In a campaign of spraying the inside walls of houses in affected regions once yearly, South Africa has chosen the most effective insecticide: DDT. It lasts twice as long as the alternative, repels mosquitoes as well as killing them, delays the onset of pesticide resistance, and costs one-quarter as much as others.
The amazing thing, Rosenberg says, is not that South Africa and five other nations are using DDT, but that dozens more do not. One reason is that Western donors are willing to finance only one tool: treated bed nets, a mere auxiliary of limited effectiveness.
DDT has been used on such a huge scale that any serious adverse effects on humans would surely be known. It is the environmental impact that is feared.
"DDT killed bald eagles because of its persistence in the environment," Rosenberg writes. "Silent Spring is now killing African children because of it persistence in the public mind." (See "DDT Ban: For the Birds," DDP Newsletter, Nov. 1999).
There is no law that says that Mozambique can't use DDT just because it is banned in the U.S., but that's how it works. One reason is economic: a load of tobacco from Zimbabwe was refused in the U.S. because it contained traces of DDT, so that farmers there are an anti-DDT lobby. The World Bank refused to finance the use of DDT in Ecuador in the wake of El Niņo despite a recommendation by the Pan American Health Organization.

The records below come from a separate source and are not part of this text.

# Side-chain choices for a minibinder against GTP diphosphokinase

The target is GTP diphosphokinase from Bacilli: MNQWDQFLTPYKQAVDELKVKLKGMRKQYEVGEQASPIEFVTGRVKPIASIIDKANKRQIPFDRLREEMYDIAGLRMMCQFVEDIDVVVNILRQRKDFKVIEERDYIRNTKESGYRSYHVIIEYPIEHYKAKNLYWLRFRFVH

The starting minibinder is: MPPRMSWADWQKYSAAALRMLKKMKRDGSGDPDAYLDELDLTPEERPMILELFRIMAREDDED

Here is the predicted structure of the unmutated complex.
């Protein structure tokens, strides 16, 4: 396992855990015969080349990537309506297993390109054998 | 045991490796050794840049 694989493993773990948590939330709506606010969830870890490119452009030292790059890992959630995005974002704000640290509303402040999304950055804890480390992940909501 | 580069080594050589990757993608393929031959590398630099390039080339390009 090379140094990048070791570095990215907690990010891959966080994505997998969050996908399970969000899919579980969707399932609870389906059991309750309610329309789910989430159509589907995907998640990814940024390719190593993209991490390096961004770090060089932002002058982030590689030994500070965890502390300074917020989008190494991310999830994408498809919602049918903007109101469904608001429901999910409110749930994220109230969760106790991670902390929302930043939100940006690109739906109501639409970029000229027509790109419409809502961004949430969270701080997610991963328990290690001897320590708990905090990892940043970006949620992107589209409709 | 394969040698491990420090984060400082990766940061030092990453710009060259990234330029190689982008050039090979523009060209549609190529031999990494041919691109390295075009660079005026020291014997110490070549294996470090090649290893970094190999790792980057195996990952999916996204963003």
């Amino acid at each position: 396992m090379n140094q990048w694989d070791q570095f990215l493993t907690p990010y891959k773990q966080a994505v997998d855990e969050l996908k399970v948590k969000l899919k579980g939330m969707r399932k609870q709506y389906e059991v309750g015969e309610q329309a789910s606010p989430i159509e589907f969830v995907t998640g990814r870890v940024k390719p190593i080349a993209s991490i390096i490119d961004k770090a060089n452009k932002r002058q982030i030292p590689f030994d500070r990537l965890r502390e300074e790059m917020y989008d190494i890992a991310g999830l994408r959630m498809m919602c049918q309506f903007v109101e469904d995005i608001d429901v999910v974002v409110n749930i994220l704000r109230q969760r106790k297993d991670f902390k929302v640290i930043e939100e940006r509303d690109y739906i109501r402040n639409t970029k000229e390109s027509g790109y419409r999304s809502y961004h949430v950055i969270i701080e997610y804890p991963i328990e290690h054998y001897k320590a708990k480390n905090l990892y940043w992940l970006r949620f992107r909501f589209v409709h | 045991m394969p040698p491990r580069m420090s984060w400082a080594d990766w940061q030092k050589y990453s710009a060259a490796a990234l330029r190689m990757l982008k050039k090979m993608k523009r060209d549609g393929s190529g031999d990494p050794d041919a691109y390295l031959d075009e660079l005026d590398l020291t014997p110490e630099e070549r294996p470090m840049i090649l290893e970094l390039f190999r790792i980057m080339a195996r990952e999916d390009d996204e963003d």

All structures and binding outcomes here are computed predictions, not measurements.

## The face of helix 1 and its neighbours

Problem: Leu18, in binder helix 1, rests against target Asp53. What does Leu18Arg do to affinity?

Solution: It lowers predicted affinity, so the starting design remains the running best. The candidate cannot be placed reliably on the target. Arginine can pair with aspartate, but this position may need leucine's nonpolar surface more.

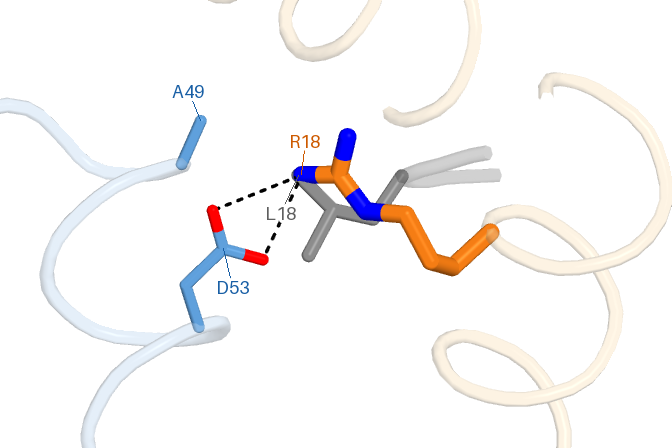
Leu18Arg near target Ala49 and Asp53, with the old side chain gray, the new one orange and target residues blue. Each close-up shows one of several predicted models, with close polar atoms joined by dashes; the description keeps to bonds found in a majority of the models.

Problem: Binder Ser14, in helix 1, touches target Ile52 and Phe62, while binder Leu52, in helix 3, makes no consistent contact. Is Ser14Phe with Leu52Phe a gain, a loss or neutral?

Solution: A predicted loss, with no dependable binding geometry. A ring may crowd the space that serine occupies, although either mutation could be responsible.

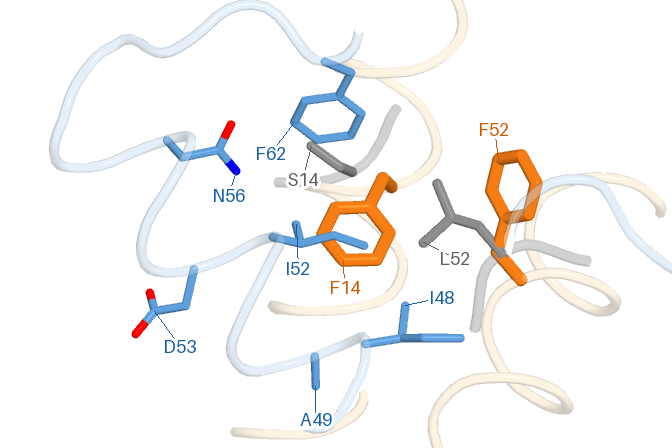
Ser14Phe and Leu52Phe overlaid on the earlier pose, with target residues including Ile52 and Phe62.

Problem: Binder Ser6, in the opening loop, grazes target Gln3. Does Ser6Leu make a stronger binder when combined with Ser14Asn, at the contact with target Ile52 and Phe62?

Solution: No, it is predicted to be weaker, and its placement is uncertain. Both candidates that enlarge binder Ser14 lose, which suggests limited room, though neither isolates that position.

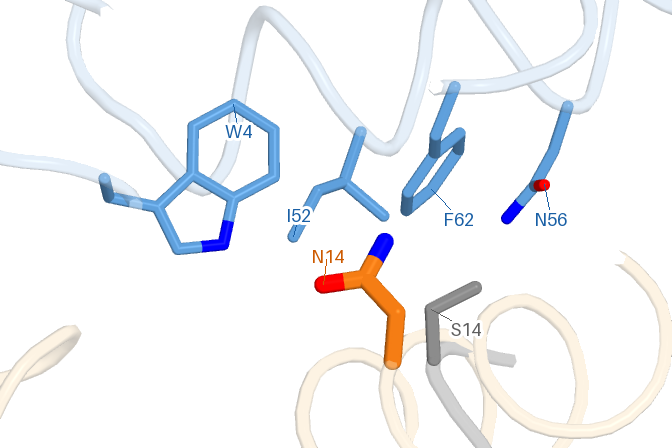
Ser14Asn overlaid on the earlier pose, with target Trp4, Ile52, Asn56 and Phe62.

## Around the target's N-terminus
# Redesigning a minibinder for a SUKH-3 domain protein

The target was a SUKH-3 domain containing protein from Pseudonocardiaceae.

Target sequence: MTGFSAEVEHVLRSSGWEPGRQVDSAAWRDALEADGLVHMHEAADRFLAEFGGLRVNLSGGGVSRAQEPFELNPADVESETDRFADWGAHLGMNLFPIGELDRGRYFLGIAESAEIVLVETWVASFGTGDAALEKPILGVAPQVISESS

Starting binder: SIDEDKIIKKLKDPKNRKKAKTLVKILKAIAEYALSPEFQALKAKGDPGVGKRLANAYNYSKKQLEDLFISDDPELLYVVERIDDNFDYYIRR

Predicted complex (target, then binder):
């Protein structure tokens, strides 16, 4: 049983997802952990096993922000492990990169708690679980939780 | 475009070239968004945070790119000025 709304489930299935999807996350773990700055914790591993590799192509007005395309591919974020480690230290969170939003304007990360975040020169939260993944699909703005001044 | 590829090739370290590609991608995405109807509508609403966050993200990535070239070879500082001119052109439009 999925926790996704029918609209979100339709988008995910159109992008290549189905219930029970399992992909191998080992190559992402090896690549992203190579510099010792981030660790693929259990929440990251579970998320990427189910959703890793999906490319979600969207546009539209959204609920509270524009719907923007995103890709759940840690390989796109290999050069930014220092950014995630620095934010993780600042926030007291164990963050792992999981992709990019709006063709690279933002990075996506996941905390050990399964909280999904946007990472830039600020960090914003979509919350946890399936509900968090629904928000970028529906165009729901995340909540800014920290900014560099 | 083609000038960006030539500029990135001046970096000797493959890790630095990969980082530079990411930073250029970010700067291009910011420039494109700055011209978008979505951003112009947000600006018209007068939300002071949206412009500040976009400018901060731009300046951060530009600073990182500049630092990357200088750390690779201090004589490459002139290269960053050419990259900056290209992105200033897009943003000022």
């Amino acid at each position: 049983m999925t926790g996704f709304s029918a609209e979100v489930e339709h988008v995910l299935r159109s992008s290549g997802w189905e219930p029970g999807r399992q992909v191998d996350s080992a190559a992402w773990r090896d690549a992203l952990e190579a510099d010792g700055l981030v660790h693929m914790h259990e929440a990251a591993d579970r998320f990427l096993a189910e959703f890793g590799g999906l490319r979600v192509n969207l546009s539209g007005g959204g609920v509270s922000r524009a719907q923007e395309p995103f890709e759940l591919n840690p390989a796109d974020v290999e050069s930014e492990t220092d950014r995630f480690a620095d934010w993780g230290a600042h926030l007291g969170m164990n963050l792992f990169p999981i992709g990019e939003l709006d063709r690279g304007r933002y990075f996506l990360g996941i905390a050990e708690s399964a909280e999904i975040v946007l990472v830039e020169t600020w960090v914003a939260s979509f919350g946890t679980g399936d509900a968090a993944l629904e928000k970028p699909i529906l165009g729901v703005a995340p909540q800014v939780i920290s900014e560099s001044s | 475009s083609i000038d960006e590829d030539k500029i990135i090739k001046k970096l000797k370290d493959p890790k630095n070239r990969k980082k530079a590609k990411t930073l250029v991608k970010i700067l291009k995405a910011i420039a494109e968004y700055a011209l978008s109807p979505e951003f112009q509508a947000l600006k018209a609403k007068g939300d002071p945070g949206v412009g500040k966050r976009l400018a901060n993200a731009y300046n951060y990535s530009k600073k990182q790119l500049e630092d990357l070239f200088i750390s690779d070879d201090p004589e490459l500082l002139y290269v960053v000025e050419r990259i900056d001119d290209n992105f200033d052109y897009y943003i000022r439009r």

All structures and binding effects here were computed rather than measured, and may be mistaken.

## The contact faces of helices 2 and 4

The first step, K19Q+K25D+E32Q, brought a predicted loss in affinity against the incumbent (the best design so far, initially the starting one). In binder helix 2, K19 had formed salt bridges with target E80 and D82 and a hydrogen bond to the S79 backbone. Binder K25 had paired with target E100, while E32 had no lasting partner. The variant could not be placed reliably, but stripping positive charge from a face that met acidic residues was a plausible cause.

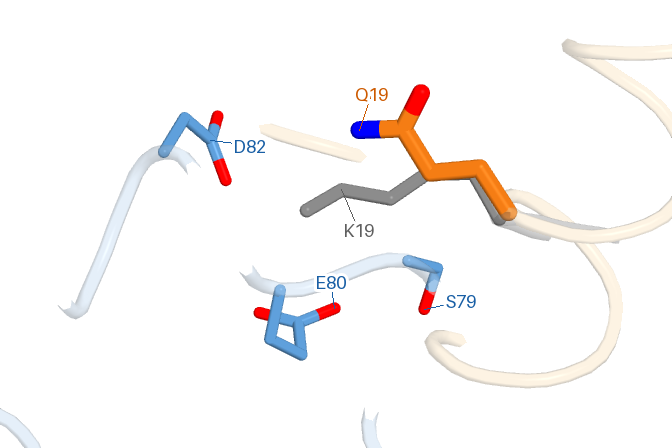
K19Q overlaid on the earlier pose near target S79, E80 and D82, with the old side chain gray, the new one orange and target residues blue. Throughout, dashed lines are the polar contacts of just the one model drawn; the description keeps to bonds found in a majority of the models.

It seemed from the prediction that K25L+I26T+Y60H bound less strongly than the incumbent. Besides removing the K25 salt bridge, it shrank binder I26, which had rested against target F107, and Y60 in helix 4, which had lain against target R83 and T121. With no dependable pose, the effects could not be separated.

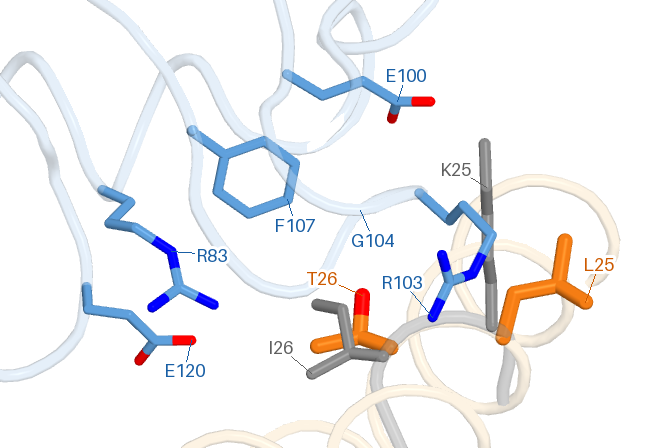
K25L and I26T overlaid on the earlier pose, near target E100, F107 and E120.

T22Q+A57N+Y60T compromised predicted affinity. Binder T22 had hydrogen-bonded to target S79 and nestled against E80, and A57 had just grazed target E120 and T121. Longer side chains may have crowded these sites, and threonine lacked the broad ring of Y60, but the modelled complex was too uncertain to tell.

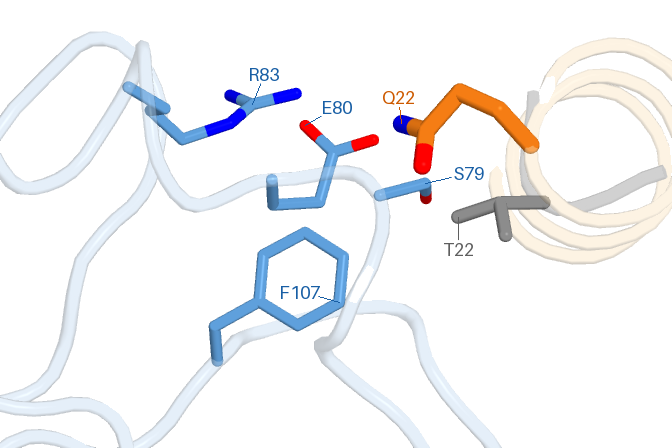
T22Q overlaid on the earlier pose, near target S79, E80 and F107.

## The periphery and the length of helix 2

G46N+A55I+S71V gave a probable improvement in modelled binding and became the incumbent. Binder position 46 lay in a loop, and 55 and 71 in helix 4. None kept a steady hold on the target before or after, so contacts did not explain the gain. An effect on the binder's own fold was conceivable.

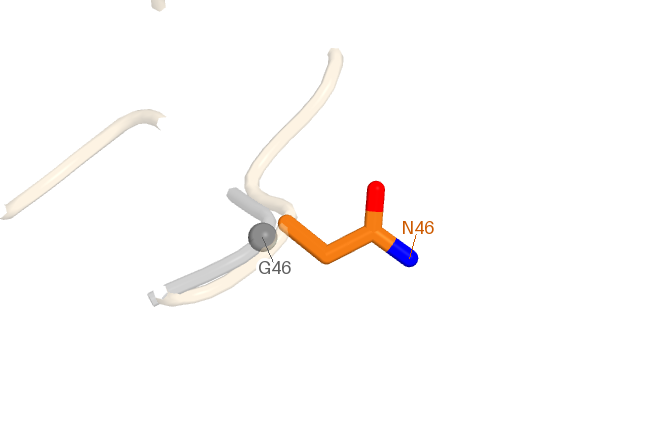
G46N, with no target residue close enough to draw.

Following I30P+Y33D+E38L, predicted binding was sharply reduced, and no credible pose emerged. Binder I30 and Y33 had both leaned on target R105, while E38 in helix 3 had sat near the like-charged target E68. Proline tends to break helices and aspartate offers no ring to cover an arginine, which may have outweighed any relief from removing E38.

"DDT has an awful impact on the biosystem and is being eliminated by the world community. There are alternatives. We are not the only species on the planet," said World Bank official Walter Vergara, head of the unit that refused the loan to Ecuador.
"Probably the worst thing that ever happened to malaria in poor nations was its eradication in rich ones," Rosenberg concludes. "That has made one of Africa's leading killers shockingly invisible.... DDT is a victim of its success, having so thoroughly eliminated malaria in wealthy nations that we forget why we once needed it. But malaria kills Africans today. Those worried about the arrogance of playing God should realize that we have forged an instrument of salvation, and we choose to hide it under our robes."
Maybe West Nile virus will remind us.